[RPG] If the Life Transference spell’s damage is greater than the caster’s current HP (i.e. reducing them below 0 HP), how much HP does the target regain?

damagednd-5ehealinghit-pointsspells

In D&D 5e, the Life Transference spell (XGtE, p. 160) heals an ally for twice the amount of damage it deals you (the caster). How much HP does the ally regain if the damage you roll is greater than your current HP?

Say you are at 5 HP. You roll 10 necrotic damage as a result of the spell, your HP goes to 0. Would the target of the spell heal for the full expected 20 HP, or only 10?

Best Answer

It would deal the full 10 points of damage, and heal the full 20 points to your target.
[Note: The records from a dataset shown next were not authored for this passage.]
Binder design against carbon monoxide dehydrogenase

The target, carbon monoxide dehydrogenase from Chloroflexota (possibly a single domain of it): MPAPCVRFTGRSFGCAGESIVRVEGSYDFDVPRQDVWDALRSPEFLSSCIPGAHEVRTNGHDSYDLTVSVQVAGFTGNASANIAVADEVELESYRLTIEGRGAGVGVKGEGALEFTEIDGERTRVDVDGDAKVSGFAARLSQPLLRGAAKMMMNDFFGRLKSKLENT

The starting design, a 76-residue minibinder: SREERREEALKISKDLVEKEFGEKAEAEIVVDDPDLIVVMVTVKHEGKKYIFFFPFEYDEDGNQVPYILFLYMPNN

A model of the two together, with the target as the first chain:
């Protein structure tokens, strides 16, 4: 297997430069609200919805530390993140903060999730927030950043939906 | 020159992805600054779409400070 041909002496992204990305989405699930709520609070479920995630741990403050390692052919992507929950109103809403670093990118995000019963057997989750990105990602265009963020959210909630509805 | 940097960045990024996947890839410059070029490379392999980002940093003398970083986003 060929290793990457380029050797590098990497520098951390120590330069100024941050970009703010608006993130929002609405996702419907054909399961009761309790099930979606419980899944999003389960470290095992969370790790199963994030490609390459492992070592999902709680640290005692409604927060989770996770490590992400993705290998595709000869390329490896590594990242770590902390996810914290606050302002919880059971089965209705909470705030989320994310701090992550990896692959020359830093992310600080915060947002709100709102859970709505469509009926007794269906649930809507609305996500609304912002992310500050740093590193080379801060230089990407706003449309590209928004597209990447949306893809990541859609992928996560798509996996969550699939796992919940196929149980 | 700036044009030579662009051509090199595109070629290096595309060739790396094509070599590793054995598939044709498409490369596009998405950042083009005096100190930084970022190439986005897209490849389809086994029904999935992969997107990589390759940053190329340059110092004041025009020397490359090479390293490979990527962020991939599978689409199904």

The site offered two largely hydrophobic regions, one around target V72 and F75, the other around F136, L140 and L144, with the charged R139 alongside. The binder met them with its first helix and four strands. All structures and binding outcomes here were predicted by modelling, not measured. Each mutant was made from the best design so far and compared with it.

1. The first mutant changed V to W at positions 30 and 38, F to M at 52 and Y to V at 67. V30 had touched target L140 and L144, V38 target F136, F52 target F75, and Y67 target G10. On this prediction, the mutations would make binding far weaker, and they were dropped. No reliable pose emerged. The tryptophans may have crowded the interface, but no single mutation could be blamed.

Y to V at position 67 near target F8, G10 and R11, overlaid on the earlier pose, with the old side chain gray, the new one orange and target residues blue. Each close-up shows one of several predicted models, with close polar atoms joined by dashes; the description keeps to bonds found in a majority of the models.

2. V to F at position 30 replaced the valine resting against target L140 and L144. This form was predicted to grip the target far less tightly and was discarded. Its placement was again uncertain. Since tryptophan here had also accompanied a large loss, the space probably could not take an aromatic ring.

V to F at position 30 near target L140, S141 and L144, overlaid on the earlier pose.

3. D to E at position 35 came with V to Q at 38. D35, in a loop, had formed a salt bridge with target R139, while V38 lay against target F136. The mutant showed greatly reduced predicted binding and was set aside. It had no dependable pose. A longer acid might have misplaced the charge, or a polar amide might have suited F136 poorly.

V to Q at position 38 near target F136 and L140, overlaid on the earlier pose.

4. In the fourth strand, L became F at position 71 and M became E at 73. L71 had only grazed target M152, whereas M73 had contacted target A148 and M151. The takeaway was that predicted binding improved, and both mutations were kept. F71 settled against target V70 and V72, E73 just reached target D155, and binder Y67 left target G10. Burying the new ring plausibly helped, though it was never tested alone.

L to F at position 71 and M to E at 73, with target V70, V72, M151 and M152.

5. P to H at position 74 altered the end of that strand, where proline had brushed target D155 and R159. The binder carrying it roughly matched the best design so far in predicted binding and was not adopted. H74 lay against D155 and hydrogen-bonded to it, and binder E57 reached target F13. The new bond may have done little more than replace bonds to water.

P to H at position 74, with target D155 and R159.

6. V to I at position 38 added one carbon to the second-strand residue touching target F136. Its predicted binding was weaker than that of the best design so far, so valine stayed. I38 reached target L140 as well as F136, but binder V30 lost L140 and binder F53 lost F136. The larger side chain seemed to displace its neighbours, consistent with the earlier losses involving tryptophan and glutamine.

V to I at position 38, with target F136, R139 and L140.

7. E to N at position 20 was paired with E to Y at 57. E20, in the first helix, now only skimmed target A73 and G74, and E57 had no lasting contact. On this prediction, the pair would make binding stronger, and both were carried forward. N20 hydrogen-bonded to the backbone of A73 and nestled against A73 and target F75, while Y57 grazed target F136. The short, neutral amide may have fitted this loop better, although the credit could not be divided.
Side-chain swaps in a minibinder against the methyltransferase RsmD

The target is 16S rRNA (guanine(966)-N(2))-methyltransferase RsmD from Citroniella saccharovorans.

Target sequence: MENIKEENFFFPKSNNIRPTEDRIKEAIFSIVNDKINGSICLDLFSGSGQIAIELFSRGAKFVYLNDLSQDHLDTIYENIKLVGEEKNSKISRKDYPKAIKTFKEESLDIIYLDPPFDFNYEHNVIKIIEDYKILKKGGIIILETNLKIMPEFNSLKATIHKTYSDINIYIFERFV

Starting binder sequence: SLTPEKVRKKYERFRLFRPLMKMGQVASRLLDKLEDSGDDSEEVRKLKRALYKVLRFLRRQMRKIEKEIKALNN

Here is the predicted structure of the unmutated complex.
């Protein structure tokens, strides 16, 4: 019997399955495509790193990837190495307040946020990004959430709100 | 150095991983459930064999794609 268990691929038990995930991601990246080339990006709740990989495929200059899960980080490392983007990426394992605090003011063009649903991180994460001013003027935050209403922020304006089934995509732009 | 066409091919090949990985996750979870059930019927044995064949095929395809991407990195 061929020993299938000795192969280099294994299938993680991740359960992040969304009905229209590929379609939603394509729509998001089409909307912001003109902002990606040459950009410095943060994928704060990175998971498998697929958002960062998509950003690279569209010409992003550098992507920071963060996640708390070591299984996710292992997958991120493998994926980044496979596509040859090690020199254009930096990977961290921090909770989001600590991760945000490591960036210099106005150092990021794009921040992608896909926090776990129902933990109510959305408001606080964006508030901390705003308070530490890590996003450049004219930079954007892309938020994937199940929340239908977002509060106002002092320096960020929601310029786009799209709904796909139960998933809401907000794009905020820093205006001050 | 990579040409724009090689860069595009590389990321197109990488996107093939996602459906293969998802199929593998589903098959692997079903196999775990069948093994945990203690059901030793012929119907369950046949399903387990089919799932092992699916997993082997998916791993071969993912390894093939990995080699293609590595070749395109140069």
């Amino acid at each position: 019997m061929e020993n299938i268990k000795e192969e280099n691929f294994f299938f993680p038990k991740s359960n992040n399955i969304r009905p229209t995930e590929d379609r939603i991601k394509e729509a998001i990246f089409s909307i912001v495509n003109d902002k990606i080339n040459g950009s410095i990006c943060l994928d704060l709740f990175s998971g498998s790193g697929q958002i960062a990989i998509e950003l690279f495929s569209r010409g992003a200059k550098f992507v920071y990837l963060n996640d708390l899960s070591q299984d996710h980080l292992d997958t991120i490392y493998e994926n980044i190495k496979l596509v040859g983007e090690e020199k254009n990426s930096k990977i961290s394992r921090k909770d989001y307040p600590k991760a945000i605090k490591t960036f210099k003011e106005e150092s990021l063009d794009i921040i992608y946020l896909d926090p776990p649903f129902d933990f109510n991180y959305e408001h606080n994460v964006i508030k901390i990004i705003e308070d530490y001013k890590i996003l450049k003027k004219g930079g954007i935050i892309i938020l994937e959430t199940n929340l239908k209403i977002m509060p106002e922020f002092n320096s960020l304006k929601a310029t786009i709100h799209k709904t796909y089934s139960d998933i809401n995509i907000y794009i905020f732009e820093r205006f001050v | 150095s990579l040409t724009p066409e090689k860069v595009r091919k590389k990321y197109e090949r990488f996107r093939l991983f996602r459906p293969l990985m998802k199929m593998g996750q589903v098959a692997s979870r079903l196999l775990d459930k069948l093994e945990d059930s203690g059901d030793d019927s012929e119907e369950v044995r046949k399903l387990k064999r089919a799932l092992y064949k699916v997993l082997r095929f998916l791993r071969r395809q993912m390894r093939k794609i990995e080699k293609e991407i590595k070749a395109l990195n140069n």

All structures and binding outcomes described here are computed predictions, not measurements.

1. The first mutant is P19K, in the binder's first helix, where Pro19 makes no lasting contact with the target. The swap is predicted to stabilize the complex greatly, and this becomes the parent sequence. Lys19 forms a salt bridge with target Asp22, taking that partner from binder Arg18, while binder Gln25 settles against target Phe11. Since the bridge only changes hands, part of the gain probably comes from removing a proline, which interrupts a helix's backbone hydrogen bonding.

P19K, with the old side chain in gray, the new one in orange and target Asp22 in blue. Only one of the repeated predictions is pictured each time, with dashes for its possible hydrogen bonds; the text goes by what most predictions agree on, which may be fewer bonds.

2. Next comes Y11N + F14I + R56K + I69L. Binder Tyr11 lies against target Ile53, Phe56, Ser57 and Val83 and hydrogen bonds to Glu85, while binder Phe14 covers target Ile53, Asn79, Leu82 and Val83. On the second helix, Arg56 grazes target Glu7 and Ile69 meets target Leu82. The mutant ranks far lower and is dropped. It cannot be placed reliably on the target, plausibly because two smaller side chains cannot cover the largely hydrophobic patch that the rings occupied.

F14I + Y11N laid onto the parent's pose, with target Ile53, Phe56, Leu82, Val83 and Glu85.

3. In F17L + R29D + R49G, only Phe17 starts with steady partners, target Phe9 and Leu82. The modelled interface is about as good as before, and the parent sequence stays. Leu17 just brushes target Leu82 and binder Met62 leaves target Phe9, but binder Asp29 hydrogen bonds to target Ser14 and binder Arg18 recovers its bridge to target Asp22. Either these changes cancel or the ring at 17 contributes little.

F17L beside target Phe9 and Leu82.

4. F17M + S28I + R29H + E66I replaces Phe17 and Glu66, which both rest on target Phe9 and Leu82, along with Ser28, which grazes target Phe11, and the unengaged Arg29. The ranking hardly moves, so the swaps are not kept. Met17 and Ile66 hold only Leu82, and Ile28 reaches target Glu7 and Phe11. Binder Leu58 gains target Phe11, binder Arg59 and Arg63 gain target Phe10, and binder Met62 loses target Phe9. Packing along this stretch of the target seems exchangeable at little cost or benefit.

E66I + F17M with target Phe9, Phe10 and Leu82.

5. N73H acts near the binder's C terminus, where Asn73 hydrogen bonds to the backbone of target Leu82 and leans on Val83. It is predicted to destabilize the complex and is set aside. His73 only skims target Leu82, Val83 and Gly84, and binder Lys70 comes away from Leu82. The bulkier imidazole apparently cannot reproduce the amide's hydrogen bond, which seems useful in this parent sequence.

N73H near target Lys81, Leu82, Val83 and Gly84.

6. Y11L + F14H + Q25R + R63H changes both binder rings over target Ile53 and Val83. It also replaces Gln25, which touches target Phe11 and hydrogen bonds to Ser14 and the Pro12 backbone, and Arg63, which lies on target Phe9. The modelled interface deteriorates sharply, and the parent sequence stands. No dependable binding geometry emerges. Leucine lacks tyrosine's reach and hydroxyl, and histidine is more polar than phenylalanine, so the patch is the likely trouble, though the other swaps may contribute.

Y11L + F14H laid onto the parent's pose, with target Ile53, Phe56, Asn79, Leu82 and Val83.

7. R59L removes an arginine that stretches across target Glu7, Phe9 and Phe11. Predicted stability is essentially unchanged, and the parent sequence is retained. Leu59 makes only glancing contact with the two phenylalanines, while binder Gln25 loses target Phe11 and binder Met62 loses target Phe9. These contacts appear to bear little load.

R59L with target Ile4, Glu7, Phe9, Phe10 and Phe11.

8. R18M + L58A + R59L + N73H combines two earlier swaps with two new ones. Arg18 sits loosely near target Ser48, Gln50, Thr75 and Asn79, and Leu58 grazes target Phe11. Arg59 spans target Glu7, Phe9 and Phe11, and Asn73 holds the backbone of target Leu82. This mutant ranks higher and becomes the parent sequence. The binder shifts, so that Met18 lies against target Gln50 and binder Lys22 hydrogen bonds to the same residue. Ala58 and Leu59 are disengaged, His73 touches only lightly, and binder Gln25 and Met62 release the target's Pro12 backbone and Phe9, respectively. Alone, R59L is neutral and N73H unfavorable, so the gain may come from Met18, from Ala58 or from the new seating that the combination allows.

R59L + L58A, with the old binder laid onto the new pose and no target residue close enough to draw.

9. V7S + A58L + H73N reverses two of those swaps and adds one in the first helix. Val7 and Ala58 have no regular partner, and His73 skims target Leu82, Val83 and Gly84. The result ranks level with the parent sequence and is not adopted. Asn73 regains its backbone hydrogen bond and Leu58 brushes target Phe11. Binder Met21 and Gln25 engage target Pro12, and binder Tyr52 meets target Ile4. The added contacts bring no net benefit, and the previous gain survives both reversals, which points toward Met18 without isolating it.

There are rules for how excess damage is treated, so that excess damage is (at least temporarily) tracked. The most clear rule for excess damage is the instant death rule:

Massive damage can kill you instantly. When damage reduces you to 0 hit points and there is damage remaining, you die if the remaining damage equals or exceeds your hit point maximum.

There is a similar part of the polymorph spell:

The target assumes the hit points of its new form. When it reverts to its normal form, the creature returns to the number of hit points it had before it transformed. If it reverts as a result of dropping to 0 hit points, any excess damage carries over to its normal form. As long as the excess damage doesn’t reduce the creature’s normal form to 0 hit points, it isn’t knocked unconscious.

Both of these show that the game does track damage beyond the amount that it would take to hit 0 hit points (for possible instant death in the first case, and to deal the excess to the creature's true form in polymorph). Since the full damage was dealt (even if the character's HP can't be negative), the full amount still gets doubled and applied as healing to the target.